EXERCISE PROMPT: Print the data exactly. Omit the pictures.

======

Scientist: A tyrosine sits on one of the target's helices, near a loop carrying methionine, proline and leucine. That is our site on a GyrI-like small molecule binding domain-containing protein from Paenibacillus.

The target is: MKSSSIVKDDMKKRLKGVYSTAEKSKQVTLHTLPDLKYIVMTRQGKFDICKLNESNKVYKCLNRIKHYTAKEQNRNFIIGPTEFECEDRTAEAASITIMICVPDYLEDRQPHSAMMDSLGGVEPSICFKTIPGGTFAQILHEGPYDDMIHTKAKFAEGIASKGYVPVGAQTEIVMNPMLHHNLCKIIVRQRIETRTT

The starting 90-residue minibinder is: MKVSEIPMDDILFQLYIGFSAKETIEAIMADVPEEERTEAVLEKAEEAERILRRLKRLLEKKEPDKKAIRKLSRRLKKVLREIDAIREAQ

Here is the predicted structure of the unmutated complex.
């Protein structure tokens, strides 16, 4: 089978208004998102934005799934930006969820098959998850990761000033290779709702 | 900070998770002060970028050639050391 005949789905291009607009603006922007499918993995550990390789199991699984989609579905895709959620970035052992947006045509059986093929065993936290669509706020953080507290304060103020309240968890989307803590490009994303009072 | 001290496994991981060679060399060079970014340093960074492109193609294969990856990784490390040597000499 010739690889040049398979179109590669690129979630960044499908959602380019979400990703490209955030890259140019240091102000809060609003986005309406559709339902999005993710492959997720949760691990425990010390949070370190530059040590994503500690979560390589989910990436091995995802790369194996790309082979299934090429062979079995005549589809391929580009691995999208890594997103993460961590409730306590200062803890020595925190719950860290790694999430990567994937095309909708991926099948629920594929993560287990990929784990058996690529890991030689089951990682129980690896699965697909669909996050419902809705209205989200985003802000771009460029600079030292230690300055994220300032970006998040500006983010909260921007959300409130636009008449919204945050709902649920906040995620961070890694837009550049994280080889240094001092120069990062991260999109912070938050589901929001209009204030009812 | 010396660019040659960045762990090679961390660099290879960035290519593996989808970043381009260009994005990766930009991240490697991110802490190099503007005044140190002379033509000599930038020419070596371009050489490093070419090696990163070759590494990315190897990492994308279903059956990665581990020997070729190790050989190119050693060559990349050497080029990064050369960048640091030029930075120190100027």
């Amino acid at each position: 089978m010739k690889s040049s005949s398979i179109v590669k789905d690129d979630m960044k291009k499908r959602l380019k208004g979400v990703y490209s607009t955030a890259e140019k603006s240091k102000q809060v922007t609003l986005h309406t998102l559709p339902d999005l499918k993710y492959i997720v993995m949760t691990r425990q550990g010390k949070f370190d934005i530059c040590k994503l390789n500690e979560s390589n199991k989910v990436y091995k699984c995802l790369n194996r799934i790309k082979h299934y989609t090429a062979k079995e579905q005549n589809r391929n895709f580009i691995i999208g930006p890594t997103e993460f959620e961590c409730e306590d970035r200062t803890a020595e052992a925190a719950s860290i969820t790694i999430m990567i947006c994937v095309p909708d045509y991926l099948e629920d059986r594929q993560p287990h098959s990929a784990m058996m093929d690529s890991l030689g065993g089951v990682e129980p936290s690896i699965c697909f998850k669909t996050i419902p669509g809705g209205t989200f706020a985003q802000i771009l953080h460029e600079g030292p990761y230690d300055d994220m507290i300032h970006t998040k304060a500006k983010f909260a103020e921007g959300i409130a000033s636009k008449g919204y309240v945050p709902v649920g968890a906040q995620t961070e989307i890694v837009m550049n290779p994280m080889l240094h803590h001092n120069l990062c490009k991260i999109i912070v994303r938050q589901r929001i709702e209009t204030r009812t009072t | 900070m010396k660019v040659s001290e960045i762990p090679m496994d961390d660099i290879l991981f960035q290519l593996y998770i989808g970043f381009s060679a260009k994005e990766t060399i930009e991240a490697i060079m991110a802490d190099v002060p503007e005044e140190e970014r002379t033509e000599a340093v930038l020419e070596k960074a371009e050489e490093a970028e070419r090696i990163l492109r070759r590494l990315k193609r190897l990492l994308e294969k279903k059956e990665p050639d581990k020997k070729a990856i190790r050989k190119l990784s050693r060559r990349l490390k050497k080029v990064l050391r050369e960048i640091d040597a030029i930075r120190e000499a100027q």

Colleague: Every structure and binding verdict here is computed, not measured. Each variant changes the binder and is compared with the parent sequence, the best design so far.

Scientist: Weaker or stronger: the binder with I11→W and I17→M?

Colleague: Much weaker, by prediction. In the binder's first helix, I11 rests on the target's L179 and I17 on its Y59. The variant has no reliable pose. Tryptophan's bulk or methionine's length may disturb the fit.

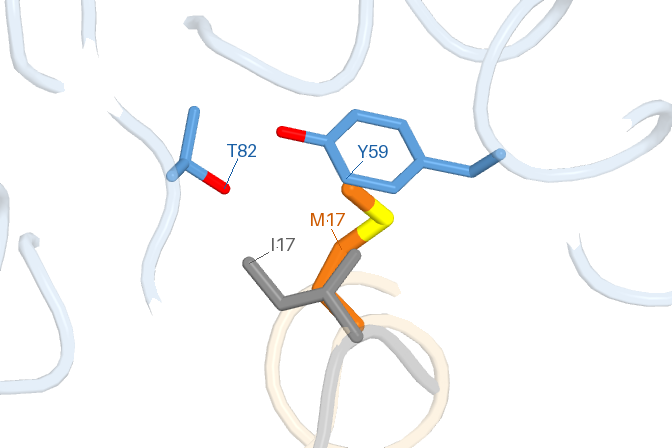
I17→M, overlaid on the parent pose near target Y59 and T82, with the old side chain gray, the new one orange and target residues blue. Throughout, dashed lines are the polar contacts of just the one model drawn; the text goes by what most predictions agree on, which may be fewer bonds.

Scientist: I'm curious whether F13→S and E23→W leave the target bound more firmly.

======

WRITTEN SOLUTION:
Scientist: A tyrosine sits on one of the target's helices, near a loop carrying methionine, proline and leucine. That is our site on a GyrI-like small molecule binding domain-containing protein from Paenibacillus.

The target is: MKSSSIVKDDMKKRLKGVYSTAEKSKQVTLHTLPDLKYIVMTRQGKFDICKLNESNKVYKCLNRIKHYTAKEQNRNFIIGPTEFECEDRTAEAASITIMICVPDYLEDRQPHSAMMDSLGGVEPSICFKTIPGGTFAQILHEGPYDDMIHTKAKFAEGIASKGYVPVGAQTEIVMNPMLHHNLCKIIVRQRIETRTT

The starting 90-residue minibinder is: MKVSEIPMDDILFQLYIGFSAKETIEAIMADVPEEERTEAVLEKAEEAERILRRLKRLLEKKEPDKKAIRKLSRRLKKVLREIDAIREAQ

Here is the predicted structure of the unmutated complex.
């Protein structure tokens, strides 16, 4: 089978208004998102934005799934930006969820098959998850990761000033290779709702 | 900070998770002060970028050639050391 005949789905291009607009603006922007499918993995550990390789199991699984989609579905895709959620970035052992947006045509059986093929065993936290669509706020953080507290304060103020309240968890989307803590490009994303009072 | 001290496994991981060679060399060079970014340093960074492109193609294969990856990784490390040597000499 010739690889040049398979179109590669690129979630960044499908959602380019979400990703490209955030890259140019240091102000809060609003986005309406559709339902999005993710492959997720949760691990425990010390949070370190530059040590994503500690979560390589989910990436091995995802790369194996790309082979299934090429062979079995005549589809391929580009691995999208890594997103993460961590409730306590200062803890020595925190719950860290790694999430990567994937095309909708991926099948629920594929993560287990990929784990058996690529890991030689089951990682129980690896699965697909669909996050419902809705209205989200985003802000771009460029600079030292230690300055994220300032970006998040500006983010909260921007959300409130636009008449919204945050709902649920906040995620961070890694837009550049994280080889240094001092120069990062991260999109912070938050589901929001209009204030009812 | 010396660019040659960045762990090679961390660099290879960035290519593996989808970043381009260009994005990766930009991240490697991110802490190099503007005044140190002379033509000599930038020419070596371009050489490093070419090696990163070759590494990315190897990492994308279903059956990665581990020997070729190790050989190119050693060559990349050497080029990064050369960048640091030029930075120190100027």
């Amino acid at each position: 089978m010739k690889s040049s005949s398979i179109v590669k789905d690129d979630m960044k291009k499908r959602l380019k208004g979400v990703y490209s607009t955030a890259e140019k603006s240091k102000q809060v922007t609003l986005h309406t998102l559709p339902d999005l499918k993710y492959i997720v993995m949760t691990r425990q550990g010390k949070f370190d934005i530059c040590k994503l390789n500690e979560s390589n199991k989910v990436y091995k699984c995802l790369n194996r799934i790309k082979h299934y989609t090429a062979k079995e579905q005549n589809r391929n895709f580009i691995i999208g930006p890594t997103e993460f959620e961590c409730e306590d970035r200062t803890a020595e052992a925190a719950s860290i969820t790694i999430m990567i947006c994937v095309p909708d045509y991926l099948e629920d059986r594929q993560p287990h098959s990929a784990m058996m093929d690529s890991l030689g065993g089951v990682e129980p936290s690896i699965c697909f998850k669909t996050i419902p669509g809705g209205t989200f706020a985003q802000i771009l953080h460029e600079g030292p990761y230690d300055d994220m507290i300032h970006t998040k304060a500006k983010f909260a103020e921007g959300i409130a000033s636009k008449g919204y309240v945050p709902v649920g968890a906040q995620t961070e989307i890694v837009m550049n290779p994280m080889l240094h803590h001092n120069l990062c490009k991260i999109i912070v994303r938050q589901r929001i709702e209009t204030r009812t009072t | 900070m010396k660019v040659s001290e960045i762990p090679m496994d961390d660099i290879l991981f960035q290519l593996y998770i989808g970043f381009s060679a260009k994005e990766t060399i930009e991240a490697i060079m991110a802490d190099v002060p503007e005044e140190e970014r002379t033509e000599a340093v930038l020419e070596k960074a371009e050489e490093a970028e070419r090696i990163l492109r070759r590494l990315k193609r190897l990492l994308e294969k279903k059956e990665p050639d581990k020997k070729a990856i190790r050989k190119l990784s050693r060559r990349l490390k050497k080029v990064l050391r050369e960048i640091d040597a030029i930075r120190e000499a100027q």

Colleague: Every structure and binding verdict here is computed, not measured. Each variant changes the binder and is compared with the parent sequence, the best design so far.

Scientist: Weaker or stronger: the binder with I11→W and I17→M?

Colleague: Much weaker, by prediction. In the binder's first helix, I11 rests on the target's L179 and I17 on its Y59. The variant has no reliable pose. Tryptophan's bulk or methionine's length may disturb the fit.

I17→M, overlaid on the parent pose near target Y59 and T82, with the old side chain gray, the new one orange and target residues blue. Throughout, dashed lines are the polar contacts of just the one model drawn; the text goes by what most predictions agree on, which may be fewer bonds.

Scientist: I'm curious whether F13→S and E23→W leave the target bound more firmly.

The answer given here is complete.